Currently, Huawei has served more than 60% of healthcare institutions across the country, including over 1,800 tertiary hospitals, more than 600 telemedicine platforms, the National Healthcare Security Administration, National Smart Healthcare Security Laboratory, and 31 provincial healthcare information platforms.
These include the West China Hospital of Sichuan University, which utilised Huawei’s OceanStor Pacific scale-out storage for a whole genome sequencing project for 100,000 Chinese patients in 2020, and the Wuhan Union Hospital, which adopted Huawei’s Fiber to the Office, or FTTO, network solution to reduce the need for costly network cable routing.

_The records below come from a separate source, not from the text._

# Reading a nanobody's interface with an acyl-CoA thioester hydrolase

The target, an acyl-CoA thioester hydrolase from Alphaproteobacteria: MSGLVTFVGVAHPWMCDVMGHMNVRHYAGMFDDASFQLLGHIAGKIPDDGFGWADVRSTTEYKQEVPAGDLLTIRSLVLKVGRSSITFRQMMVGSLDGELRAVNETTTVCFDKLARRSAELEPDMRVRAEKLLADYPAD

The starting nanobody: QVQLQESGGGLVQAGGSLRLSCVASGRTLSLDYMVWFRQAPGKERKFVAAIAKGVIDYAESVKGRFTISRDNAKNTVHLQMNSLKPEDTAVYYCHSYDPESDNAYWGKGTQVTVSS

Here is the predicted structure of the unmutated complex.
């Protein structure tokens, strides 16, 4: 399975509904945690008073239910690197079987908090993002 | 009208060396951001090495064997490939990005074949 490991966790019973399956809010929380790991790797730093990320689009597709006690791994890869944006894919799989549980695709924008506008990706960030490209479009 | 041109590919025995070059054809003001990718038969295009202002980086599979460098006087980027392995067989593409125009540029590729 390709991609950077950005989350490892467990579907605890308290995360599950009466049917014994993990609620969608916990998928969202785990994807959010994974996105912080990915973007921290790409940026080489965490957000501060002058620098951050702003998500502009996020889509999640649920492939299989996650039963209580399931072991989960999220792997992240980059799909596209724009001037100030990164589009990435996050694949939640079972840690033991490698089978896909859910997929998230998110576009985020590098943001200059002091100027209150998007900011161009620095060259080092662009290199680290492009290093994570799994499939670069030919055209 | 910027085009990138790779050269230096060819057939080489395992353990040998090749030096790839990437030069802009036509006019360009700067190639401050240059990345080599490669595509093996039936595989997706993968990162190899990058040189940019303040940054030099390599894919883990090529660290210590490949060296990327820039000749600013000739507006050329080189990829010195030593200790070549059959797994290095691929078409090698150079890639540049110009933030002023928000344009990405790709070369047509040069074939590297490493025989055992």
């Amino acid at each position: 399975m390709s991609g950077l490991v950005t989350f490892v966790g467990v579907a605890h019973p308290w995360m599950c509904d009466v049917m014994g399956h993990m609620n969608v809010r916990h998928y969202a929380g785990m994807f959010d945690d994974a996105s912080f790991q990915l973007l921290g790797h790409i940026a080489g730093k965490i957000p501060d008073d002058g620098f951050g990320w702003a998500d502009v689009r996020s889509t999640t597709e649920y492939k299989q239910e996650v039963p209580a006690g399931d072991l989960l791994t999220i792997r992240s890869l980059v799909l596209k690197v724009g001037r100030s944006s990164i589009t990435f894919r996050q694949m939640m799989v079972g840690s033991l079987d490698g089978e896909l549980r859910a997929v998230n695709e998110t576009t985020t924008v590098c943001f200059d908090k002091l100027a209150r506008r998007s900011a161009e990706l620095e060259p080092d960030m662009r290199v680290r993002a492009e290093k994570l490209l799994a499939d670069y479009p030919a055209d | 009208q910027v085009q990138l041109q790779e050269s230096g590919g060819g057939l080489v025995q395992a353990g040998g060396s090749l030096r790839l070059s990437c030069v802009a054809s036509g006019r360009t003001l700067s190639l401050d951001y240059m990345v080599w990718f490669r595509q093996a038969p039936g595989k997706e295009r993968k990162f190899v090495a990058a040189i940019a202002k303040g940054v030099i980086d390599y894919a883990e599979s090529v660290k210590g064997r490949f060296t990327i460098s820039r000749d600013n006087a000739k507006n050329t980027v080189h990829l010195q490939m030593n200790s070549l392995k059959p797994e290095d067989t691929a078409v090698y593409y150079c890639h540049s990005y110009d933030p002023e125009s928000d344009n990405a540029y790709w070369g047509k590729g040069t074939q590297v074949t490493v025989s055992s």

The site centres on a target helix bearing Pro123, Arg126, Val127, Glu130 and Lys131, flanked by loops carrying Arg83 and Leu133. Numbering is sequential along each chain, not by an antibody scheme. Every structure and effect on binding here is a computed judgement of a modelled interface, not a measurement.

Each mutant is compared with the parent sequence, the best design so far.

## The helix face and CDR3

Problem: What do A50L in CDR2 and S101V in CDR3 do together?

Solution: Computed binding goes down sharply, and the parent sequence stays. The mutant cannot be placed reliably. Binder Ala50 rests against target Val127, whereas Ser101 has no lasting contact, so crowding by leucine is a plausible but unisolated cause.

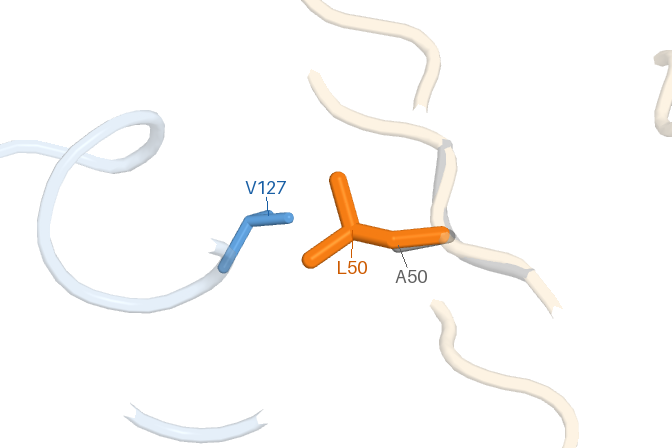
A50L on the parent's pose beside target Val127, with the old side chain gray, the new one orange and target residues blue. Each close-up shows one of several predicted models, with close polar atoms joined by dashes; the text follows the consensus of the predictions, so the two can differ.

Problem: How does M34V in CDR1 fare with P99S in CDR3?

Meanwhile, in Europe, two major hospitals in Germany and France worked with Huawei to address their IT systems struggling to handle the demands of business growth and the increasing volume of patient data.
University Hospital Essen, the largest hospital in North Rhine-Westphalia, Germany, has 1,770 beds and 8,500 employees, and treats 50,000 inpatients and 195,000 outpatients annually.

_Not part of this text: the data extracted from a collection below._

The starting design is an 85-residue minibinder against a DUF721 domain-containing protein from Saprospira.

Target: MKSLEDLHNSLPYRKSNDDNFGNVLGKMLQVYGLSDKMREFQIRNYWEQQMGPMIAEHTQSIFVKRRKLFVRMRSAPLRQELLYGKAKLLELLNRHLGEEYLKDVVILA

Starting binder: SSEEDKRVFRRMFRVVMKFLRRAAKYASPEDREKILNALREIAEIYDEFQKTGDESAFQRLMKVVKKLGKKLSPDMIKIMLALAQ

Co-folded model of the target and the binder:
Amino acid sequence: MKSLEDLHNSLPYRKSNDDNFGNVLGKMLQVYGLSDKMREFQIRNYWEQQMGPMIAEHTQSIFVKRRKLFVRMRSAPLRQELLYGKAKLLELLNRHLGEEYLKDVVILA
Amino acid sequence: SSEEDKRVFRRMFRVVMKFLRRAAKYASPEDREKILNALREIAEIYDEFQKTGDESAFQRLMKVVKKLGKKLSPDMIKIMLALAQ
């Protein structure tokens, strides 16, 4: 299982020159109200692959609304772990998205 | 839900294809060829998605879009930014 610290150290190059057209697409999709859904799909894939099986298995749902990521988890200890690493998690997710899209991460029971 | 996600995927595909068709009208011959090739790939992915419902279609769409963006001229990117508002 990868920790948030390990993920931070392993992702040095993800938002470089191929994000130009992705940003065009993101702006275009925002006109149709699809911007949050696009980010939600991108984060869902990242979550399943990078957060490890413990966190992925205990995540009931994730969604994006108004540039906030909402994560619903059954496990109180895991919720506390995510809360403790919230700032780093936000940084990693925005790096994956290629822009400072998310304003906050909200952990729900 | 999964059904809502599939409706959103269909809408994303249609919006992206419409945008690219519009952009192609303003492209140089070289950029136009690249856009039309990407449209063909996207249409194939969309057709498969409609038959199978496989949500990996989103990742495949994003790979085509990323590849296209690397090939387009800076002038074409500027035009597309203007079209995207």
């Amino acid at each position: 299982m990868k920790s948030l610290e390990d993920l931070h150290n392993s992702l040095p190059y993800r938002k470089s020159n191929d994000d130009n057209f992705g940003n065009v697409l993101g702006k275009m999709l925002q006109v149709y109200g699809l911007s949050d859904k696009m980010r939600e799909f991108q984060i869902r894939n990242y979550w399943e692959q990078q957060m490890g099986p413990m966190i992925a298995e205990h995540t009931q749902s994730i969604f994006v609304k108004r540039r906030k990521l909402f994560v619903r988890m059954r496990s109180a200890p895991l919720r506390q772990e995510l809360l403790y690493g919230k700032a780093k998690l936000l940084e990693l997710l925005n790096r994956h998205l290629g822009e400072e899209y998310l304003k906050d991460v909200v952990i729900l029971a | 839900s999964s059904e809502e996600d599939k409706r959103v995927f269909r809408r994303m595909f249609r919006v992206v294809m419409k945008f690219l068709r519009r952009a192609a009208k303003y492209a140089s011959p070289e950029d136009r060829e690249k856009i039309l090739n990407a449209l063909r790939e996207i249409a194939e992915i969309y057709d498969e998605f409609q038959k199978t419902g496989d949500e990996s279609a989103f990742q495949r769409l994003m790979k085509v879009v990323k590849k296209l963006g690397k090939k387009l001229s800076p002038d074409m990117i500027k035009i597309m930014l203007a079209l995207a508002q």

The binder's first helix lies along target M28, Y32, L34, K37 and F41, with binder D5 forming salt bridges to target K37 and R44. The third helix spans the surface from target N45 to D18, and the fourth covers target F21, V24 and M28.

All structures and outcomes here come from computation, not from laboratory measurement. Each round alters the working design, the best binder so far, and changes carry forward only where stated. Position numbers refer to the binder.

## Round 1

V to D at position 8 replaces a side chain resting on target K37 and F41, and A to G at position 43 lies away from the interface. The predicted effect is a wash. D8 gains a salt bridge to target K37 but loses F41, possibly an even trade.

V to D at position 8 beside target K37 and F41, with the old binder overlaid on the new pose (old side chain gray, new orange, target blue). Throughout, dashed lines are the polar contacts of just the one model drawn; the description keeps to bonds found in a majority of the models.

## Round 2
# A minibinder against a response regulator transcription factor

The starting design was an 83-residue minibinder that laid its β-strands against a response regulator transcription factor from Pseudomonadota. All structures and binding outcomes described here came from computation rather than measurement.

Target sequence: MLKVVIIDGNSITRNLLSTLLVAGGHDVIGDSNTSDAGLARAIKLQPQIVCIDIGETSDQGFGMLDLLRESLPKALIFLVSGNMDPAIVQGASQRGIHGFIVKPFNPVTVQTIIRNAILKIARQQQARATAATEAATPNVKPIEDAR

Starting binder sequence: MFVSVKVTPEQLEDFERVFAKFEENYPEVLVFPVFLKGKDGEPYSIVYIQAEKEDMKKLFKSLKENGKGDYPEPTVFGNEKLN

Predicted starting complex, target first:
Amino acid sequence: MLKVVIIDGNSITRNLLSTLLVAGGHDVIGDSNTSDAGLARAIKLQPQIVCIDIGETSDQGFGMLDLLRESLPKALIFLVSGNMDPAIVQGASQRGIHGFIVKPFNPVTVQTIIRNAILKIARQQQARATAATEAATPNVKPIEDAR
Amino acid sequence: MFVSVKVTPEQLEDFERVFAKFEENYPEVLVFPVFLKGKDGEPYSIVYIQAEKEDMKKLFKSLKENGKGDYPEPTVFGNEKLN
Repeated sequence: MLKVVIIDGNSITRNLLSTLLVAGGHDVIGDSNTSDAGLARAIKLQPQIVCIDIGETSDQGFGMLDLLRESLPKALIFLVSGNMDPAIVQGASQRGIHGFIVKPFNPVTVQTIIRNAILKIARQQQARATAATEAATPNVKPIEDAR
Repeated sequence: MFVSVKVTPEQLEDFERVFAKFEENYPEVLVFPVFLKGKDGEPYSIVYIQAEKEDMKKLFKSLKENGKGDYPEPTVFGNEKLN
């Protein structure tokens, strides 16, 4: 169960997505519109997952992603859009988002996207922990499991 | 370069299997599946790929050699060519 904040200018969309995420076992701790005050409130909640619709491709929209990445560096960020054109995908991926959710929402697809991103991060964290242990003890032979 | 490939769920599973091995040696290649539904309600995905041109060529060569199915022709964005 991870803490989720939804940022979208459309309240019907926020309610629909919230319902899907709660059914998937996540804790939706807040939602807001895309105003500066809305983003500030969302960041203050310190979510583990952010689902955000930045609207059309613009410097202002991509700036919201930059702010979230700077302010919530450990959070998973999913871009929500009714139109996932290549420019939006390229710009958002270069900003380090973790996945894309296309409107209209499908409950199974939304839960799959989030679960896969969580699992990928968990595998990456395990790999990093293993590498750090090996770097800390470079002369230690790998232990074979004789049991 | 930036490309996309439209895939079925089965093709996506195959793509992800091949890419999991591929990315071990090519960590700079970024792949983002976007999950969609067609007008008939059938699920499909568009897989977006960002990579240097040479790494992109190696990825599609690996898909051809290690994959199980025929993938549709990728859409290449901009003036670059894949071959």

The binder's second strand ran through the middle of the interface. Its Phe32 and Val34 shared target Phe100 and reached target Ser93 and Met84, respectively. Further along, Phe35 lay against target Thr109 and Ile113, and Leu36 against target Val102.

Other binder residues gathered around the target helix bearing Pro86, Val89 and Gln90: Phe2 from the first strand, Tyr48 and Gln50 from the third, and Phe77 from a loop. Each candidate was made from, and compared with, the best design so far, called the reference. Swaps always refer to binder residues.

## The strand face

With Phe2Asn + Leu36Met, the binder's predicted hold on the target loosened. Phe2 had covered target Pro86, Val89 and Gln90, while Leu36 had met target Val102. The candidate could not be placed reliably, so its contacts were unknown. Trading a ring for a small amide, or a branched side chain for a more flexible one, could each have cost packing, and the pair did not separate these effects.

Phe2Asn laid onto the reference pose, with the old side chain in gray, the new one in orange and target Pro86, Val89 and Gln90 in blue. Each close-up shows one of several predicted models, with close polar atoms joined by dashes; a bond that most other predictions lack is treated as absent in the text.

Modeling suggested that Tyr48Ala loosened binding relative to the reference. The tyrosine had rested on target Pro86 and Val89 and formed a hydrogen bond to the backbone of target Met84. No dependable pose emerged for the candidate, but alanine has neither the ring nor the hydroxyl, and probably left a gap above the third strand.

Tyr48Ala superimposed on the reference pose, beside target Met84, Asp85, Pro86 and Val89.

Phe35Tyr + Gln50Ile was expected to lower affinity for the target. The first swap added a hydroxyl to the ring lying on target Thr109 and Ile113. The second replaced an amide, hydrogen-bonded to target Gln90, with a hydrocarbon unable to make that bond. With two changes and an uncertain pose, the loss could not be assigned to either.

By adopting Huawei’s OceanStor Dorado all-flash storage and OceanStor Pacific distributed storage, it is able to run core service systems efficiently and stably, ensuring healthcare data security throughout the lifecycle. This has improved service response efficiency by 40%, and reduced capital expenditure cost by at least 30 per cent and up to 50 per cent of total cost of ownership.
Meanwhile, Toulouse University Hospital, one of France's top four university hospitals, receives 550,000 emergency calls, 276,000 hospitalisations, and cares for over 820,000 patients each year. Admissions were growing by 30 per cent each year, stretching the hospital’s legacy systems.
Since deploying OceanStor Dorado, the hospital has been able to dramatically speed up service delivery and ease the pressure on both its systems and IT team. The hospital's storage latency has fallen by 30 per cent, performance has increased by 40 per cent, and operations and maintenance have been streamlined, saving up to 30 per cent in costs.